- _Supplied material_
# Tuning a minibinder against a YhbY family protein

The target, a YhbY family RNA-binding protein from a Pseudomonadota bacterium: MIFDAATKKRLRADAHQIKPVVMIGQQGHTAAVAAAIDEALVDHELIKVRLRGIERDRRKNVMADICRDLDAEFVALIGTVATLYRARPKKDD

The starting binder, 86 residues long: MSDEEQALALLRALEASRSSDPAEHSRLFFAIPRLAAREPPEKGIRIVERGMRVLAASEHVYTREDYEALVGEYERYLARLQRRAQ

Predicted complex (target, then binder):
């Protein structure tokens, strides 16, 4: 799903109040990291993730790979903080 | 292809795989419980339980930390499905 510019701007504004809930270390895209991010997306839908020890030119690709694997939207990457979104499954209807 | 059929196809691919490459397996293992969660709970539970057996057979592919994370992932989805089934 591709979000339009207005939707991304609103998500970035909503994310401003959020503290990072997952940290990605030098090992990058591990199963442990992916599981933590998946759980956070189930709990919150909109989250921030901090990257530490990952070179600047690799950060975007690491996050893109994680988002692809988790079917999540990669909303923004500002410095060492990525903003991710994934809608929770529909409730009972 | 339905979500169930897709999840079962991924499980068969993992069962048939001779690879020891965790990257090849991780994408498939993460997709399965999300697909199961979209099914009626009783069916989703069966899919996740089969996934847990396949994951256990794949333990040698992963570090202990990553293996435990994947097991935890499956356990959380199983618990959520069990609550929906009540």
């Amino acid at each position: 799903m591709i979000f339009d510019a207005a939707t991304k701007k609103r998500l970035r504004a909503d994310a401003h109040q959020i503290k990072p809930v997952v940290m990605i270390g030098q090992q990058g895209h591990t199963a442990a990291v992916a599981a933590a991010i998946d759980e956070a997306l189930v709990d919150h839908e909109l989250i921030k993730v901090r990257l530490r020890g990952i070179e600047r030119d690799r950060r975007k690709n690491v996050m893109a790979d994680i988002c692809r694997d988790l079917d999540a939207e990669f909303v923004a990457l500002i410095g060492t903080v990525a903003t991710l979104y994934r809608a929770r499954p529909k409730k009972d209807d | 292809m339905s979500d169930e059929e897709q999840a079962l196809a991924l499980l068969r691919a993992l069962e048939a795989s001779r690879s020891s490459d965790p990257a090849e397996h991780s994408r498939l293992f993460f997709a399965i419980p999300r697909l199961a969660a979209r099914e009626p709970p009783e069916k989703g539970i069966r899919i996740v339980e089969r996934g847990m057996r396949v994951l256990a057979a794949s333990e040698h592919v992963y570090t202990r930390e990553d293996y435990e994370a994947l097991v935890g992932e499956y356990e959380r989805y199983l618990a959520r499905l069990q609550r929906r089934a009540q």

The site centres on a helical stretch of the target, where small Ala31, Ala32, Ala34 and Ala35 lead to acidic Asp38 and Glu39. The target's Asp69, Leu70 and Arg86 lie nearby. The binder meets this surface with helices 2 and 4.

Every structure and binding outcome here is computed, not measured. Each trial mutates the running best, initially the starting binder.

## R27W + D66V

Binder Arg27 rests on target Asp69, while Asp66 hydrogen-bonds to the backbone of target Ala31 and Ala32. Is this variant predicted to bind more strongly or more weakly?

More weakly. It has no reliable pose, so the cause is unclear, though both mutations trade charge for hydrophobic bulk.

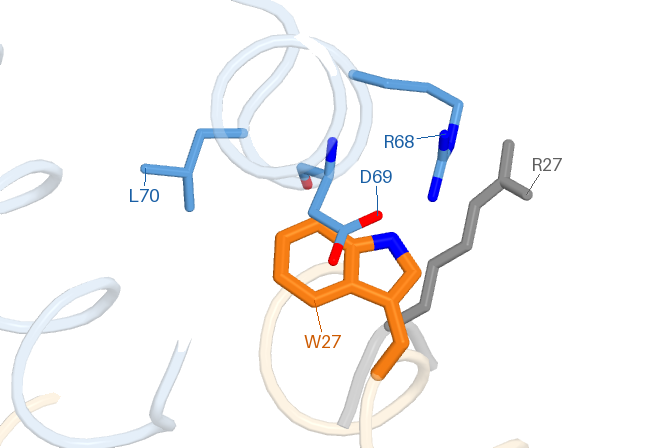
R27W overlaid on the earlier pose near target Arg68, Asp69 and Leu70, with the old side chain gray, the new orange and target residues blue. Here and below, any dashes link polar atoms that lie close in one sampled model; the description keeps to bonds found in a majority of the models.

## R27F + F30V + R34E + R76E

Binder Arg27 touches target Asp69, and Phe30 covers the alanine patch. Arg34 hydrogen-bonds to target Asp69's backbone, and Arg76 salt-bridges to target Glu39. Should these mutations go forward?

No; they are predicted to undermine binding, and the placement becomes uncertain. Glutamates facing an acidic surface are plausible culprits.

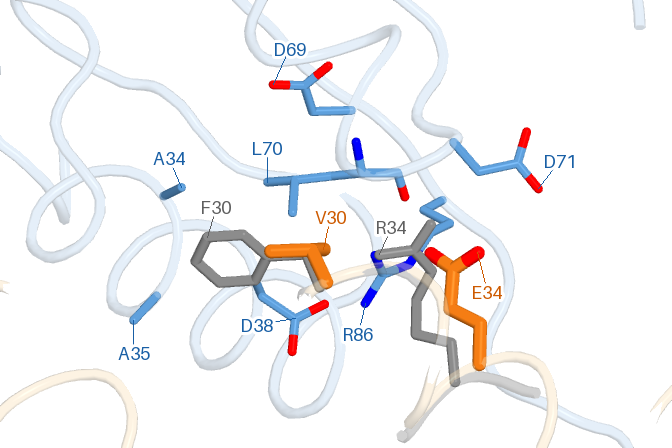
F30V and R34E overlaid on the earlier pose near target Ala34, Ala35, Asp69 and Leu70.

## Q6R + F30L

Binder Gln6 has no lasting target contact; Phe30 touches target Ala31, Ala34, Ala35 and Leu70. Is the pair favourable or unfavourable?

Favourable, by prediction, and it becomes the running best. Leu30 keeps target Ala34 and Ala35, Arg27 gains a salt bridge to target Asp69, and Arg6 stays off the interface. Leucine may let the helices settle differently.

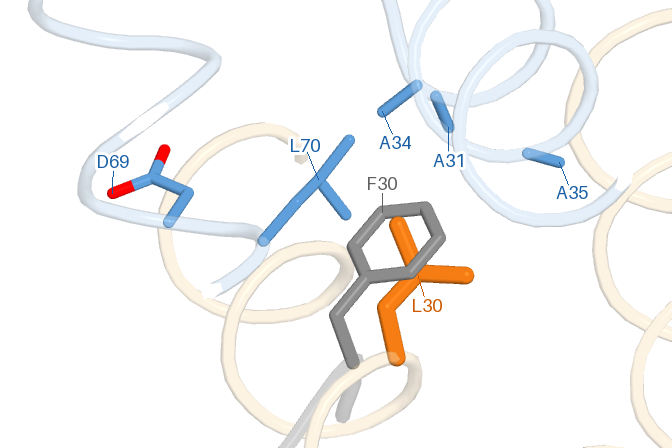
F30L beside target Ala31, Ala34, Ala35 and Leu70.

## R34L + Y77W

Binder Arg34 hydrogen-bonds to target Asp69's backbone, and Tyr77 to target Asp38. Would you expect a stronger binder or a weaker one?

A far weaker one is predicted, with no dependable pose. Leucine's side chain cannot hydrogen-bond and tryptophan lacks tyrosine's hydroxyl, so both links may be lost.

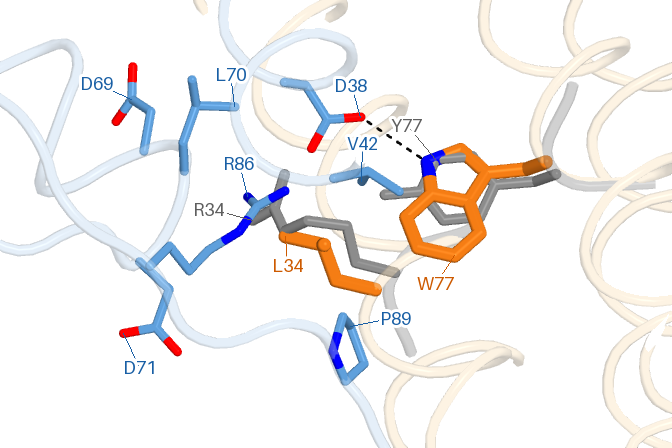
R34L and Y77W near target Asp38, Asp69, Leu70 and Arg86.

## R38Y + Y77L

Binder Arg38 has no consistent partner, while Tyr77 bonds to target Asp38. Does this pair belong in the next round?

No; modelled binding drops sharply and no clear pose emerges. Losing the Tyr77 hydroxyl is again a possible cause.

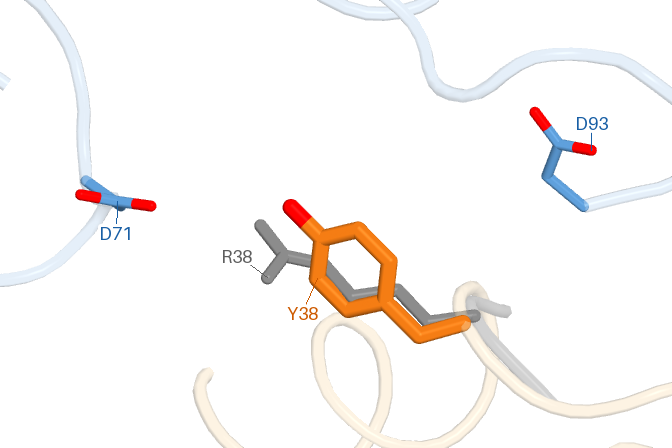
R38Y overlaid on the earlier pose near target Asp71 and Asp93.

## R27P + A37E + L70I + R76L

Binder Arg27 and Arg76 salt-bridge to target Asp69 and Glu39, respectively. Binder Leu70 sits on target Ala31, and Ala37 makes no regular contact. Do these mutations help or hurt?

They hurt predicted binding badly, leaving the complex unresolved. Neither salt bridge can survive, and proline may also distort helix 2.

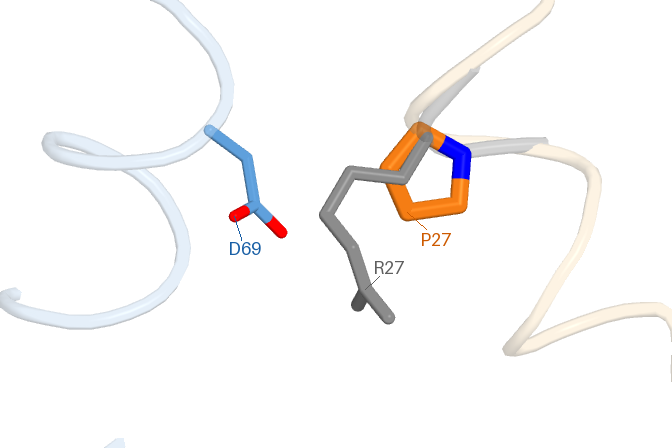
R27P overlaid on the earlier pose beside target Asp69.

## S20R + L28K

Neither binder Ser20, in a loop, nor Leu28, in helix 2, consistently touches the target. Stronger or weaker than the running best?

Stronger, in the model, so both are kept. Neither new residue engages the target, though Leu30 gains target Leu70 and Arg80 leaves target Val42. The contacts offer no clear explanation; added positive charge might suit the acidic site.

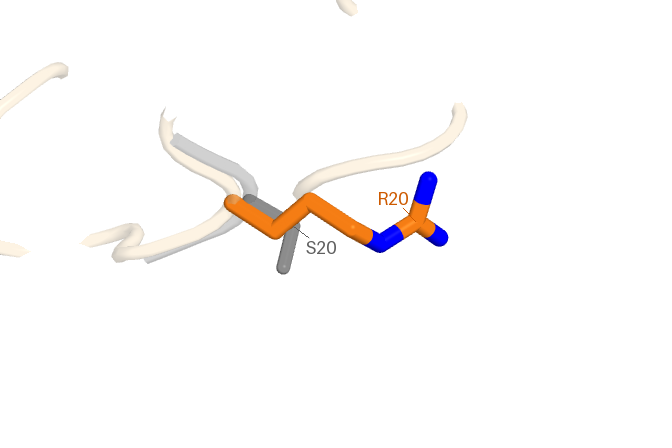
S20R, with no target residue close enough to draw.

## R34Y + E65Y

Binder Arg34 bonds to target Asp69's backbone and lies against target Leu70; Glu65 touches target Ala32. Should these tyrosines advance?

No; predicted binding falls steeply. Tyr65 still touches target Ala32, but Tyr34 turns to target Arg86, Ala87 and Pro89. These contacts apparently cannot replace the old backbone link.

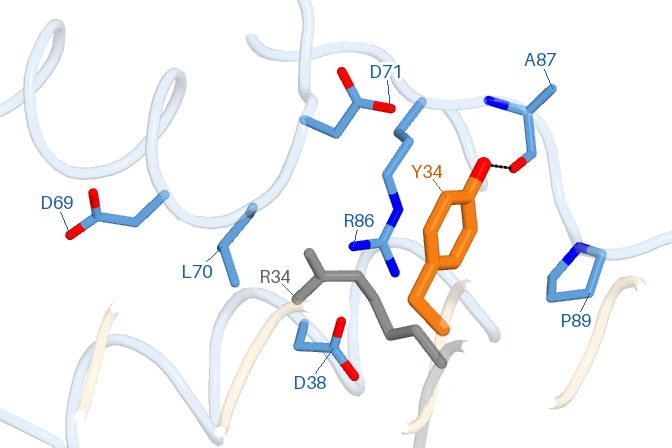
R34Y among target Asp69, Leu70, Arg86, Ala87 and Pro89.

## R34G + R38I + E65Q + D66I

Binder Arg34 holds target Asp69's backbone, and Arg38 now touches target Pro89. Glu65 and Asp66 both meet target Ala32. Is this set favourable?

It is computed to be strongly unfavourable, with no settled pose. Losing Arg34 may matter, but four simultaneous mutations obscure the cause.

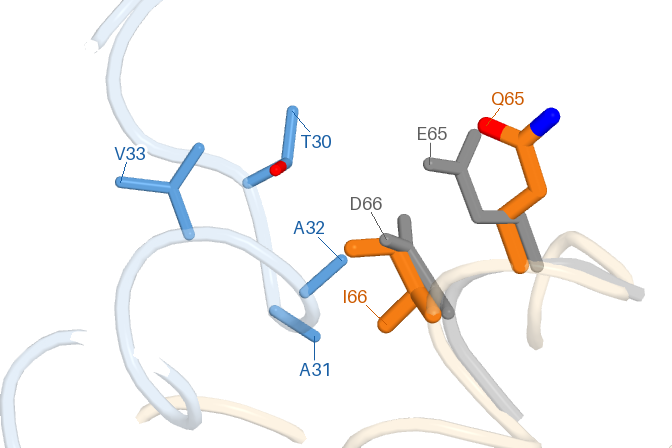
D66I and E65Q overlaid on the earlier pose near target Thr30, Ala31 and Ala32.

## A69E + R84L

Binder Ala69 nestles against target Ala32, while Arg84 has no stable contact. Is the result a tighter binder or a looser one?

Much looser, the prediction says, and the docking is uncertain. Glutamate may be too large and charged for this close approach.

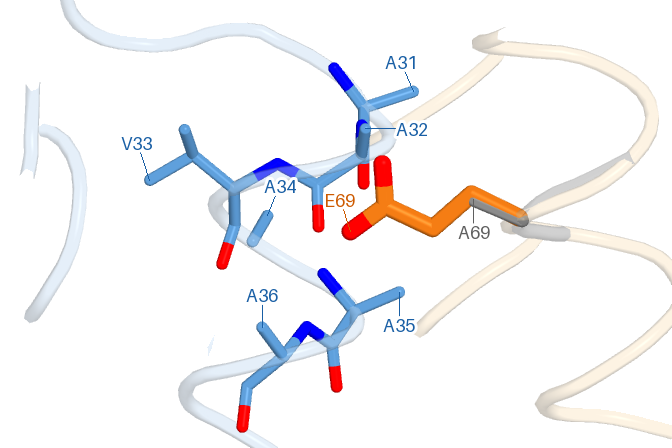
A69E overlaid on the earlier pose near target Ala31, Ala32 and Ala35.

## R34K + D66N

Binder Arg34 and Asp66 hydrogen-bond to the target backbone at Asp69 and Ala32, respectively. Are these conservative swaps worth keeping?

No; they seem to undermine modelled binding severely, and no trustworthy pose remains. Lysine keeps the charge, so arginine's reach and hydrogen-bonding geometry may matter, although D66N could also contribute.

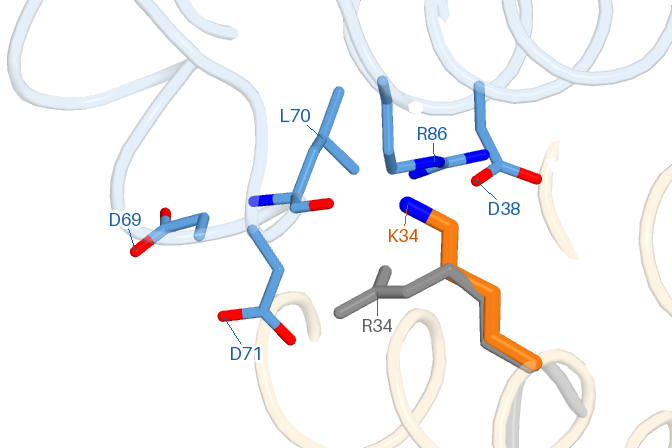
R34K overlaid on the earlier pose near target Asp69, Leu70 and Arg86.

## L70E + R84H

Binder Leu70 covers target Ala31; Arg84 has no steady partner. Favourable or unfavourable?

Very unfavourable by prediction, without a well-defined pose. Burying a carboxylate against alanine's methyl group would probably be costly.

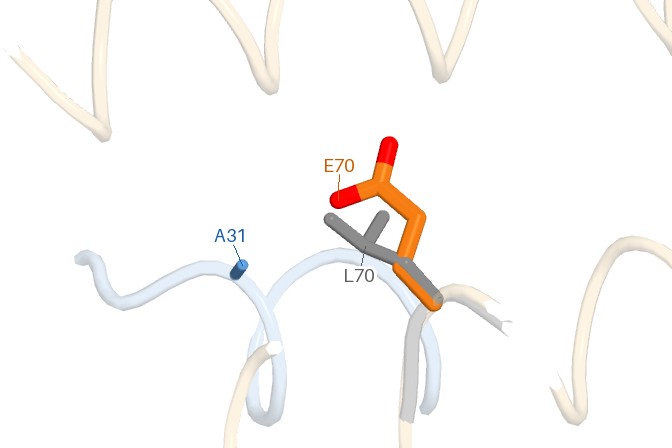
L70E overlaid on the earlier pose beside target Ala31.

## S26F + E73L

- _Work to be completed_
Exactly the lines from the one that contains "S20R, with no" to the last line of the data, both included, should be set down, and no pictures should appear among them.

- _Exercise response_
S20R, with no target residue close enough to draw.

## R34Y + E65Y

Binder Arg34 bonds to target Asp69's backbone and lies against target Leu70; Glu65 touches target Ala32. Should these tyrosines advance?

No; predicted binding falls steeply. Tyr65 still touches target Ala32, but Tyr34 turns to target Arg86, Ala87 and Pro89. These contacts apparently cannot replace the old backbone link.

R34Y among target Asp69, Leu70, Arg86, Ala87 and Pro89.

## R34G + R38I + E65Q + D66I

Binder Arg34 holds target Asp69's backbone, and Arg38 now touches target Pro89. Glu65 and Asp66 both meet target Ala32. Is this set favourable?

It is computed to be strongly unfavourable, with no settled pose. Losing Arg34 may matter, but four simultaneous mutations obscure the cause.

D66I and E65Q overlaid on the earlier pose near target Thr30, Ala31 and Ala32.

## A69E + R84L

Binder Ala69 nestles against target Ala32, while Arg84 has no stable contact. Is the result a tighter binder or a looser one?

Much looser, the prediction says, and the docking is uncertain. Glutamate may be too large and charged for this close approach.

A69E overlaid on the earlier pose near target Ala31, Ala32 and Ala35.

## R34K + D66N

Binder Arg34 and Asp66 hydrogen-bond to the target backbone at Asp69 and Ala32, respectively. Are these conservative swaps worth keeping?

No; they seem to undermine modelled binding severely, and no trustworthy pose remains. Lysine keeps the charge, so arginine's reach and hydrogen-bonding geometry may matter, although D66N could also contribute.

R34K overlaid on the earlier pose near target Asp69, Leu70 and Arg86.

## L70E + R84H

Binder Leu70 covers target Ala31; Arg84 has no steady partner. Favourable or unfavourable?

Very unfavourable by prediction, without a well-defined pose. Burying a carboxylate against alanine's methyl group would probably be costly.

L70E overlaid on the earlier pose beside target Ala31.

## S26F + E73L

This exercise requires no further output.